(Task goal) Starting at the line that holds "L51W with target Y82, K85, L86 and S89.", reproduce each line exactly up to and including the last line of the records below. Pictures stay out.

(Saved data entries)
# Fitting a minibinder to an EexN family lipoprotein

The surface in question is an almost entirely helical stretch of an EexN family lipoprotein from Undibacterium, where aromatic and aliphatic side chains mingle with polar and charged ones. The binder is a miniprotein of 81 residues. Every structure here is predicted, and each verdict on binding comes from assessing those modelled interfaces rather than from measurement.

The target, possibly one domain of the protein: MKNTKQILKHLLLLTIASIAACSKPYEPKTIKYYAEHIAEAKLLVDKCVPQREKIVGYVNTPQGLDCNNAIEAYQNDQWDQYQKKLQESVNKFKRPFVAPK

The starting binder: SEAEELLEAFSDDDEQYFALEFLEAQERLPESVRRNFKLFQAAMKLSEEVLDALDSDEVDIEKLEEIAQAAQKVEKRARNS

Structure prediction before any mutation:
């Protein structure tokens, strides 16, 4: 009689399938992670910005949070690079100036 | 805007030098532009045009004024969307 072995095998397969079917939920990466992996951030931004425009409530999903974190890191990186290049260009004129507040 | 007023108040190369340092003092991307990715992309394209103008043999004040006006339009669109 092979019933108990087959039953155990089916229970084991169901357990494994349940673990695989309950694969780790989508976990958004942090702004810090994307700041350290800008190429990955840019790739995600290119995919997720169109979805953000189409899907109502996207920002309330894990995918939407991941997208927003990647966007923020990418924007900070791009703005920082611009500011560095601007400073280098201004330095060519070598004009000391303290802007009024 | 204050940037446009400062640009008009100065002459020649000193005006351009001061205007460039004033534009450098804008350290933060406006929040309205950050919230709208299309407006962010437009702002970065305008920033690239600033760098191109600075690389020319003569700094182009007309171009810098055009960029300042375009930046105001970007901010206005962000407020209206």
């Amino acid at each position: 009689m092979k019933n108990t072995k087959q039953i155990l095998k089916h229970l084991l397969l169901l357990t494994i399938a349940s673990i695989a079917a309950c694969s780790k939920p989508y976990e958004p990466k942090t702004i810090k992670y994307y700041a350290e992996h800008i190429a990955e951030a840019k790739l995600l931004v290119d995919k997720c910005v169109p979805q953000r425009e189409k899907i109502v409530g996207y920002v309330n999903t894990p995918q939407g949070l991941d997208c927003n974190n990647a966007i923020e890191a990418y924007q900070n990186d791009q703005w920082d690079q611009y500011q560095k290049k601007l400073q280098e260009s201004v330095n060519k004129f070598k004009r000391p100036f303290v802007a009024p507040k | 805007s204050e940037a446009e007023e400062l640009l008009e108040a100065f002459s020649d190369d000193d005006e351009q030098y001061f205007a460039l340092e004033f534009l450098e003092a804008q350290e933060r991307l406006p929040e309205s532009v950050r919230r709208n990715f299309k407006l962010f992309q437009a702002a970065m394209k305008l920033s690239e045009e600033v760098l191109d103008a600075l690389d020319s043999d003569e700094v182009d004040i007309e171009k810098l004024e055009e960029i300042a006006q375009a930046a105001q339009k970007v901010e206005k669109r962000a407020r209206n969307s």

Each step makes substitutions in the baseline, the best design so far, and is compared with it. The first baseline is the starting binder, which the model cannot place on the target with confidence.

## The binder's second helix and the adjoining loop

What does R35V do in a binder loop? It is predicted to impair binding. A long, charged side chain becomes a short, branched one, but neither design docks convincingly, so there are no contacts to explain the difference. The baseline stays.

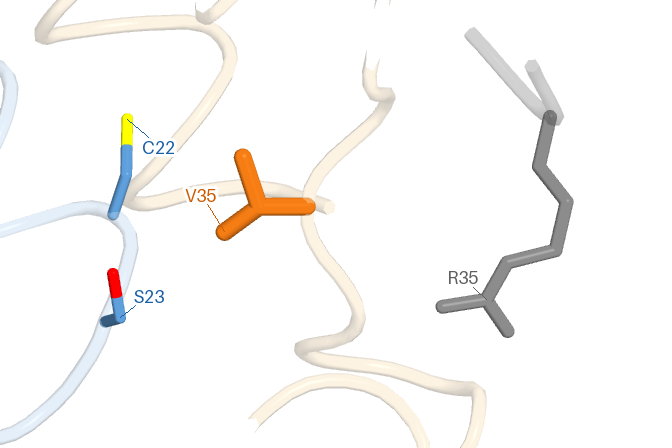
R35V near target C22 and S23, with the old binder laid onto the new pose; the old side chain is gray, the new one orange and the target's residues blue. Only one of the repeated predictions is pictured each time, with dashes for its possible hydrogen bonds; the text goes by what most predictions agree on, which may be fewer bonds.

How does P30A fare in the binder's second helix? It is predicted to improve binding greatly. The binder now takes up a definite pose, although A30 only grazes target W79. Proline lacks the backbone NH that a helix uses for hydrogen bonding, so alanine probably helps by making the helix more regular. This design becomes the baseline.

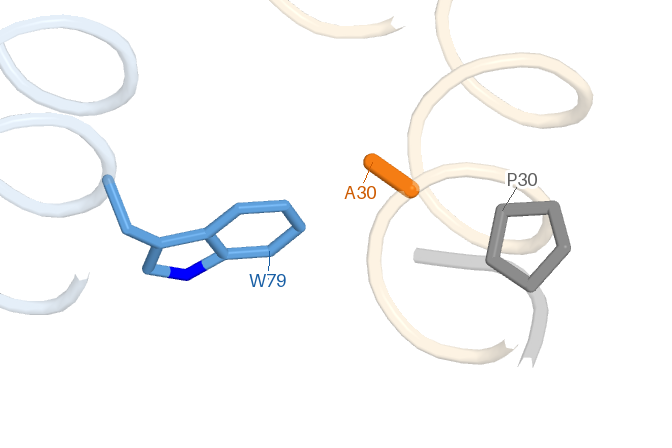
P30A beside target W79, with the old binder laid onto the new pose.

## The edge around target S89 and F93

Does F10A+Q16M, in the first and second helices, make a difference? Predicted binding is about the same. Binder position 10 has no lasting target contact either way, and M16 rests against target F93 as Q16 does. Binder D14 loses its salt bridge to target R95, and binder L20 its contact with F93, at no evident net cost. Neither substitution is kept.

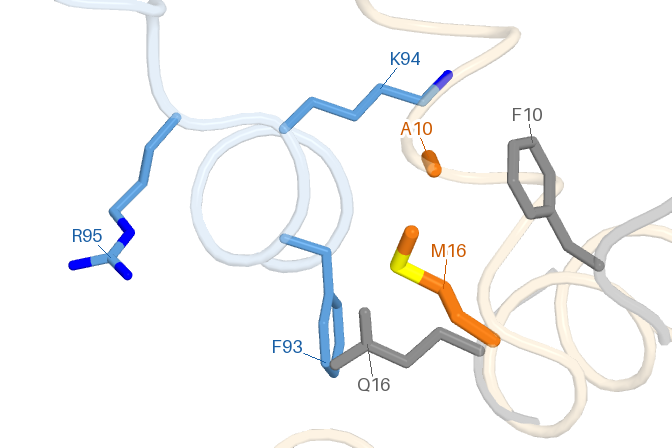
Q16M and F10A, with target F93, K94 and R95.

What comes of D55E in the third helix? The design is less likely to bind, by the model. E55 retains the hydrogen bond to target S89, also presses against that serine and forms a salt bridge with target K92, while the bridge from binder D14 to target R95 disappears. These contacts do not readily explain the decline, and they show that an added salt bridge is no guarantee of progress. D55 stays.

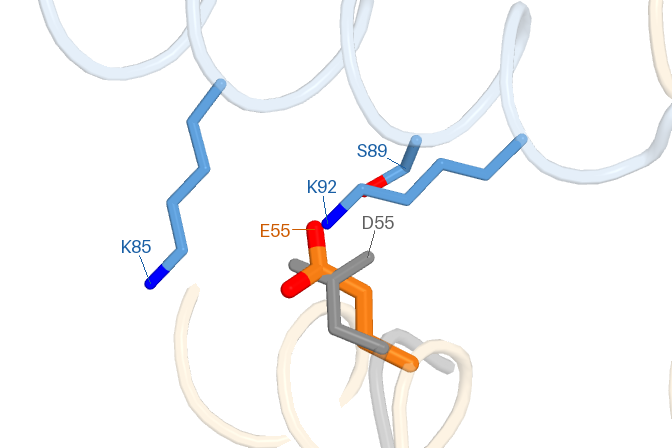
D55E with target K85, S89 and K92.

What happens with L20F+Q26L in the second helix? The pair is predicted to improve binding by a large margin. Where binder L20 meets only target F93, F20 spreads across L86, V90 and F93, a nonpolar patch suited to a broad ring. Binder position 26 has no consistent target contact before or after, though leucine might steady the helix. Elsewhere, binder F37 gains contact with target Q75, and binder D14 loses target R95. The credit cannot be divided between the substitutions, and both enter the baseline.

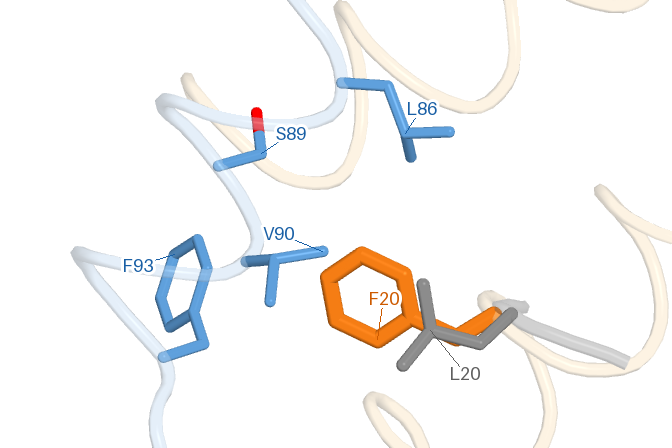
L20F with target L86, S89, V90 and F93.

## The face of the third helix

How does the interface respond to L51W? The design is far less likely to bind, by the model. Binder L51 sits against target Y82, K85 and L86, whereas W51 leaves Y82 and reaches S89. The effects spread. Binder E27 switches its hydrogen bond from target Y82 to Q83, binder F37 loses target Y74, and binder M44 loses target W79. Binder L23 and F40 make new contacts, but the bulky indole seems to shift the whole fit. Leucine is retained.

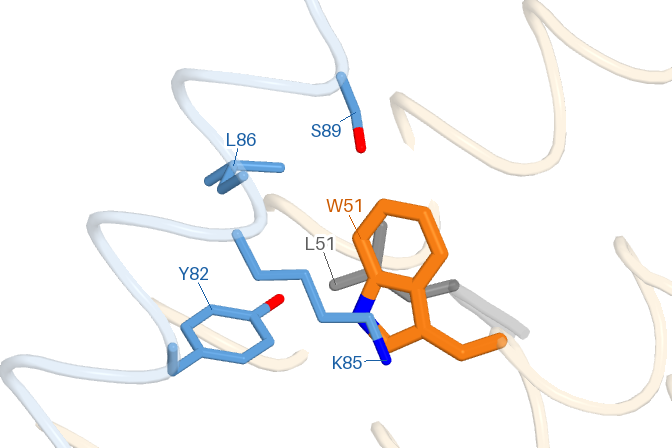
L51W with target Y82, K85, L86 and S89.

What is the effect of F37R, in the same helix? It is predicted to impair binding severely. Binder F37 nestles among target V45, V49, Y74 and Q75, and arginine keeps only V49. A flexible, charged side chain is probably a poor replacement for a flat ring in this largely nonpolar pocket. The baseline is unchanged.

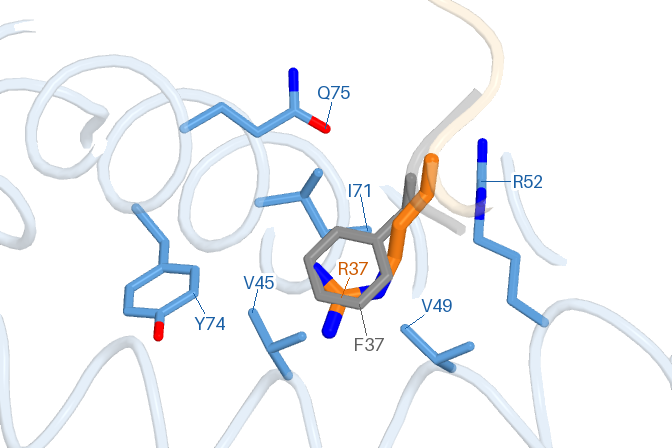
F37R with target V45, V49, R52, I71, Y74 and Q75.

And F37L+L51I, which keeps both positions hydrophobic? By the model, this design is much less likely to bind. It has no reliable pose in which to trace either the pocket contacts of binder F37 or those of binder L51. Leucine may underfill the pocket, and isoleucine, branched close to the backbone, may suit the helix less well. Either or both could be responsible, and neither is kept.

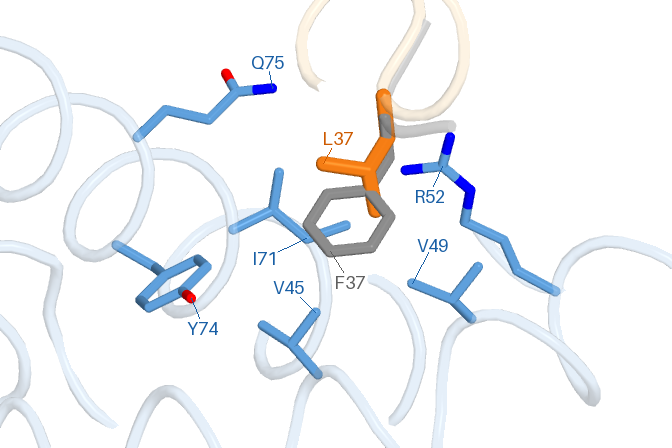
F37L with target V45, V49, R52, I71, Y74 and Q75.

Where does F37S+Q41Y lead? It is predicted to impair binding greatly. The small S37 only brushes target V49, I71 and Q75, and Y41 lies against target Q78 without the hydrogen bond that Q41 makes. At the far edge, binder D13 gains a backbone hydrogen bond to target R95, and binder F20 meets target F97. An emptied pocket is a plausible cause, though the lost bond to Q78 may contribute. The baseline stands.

(Result)
L51W with target Y82, K85, L86 and S89.

What is the effect of F37R, in the same helix? It is predicted to impair binding severely. Binder F37 nestles among target V45, V49, Y74 and Q75, and arginine keeps only V49. A flexible, charged side chain is probably a poor replacement for a flat ring in this largely nonpolar pocket. The baseline is unchanged.

F37R with target V45, V49, R52, I71, Y74 and Q75.

And F37L+L51I, which keeps both positions hydrophobic? By the model, this design is much less likely to bind. It has no reliable pose in which to trace either the pocket contacts of binder F37 or those of binder L51. Leucine may underfill the pocket, and isoleucine, branched close to the backbone, may suit the helix less well. Either or both could be responsible, and neither is kept.

F37L with target V45, V49, R52, I71, Y74 and Q75.

Where does F37S+Q41Y lead? It is predicted to impair binding greatly. The small S37 only brushes target V49, I71 and Q75, and Y41 lies against target Q78 without the hydrogen bond that Q41 makes. At the far edge, binder D13 gains a backbone hydrogen bond to target R95, and binder F20 meets target F97. An emptied pocket is a plausible cause, though the lost bond to Q78 may contribute. The baseline stands.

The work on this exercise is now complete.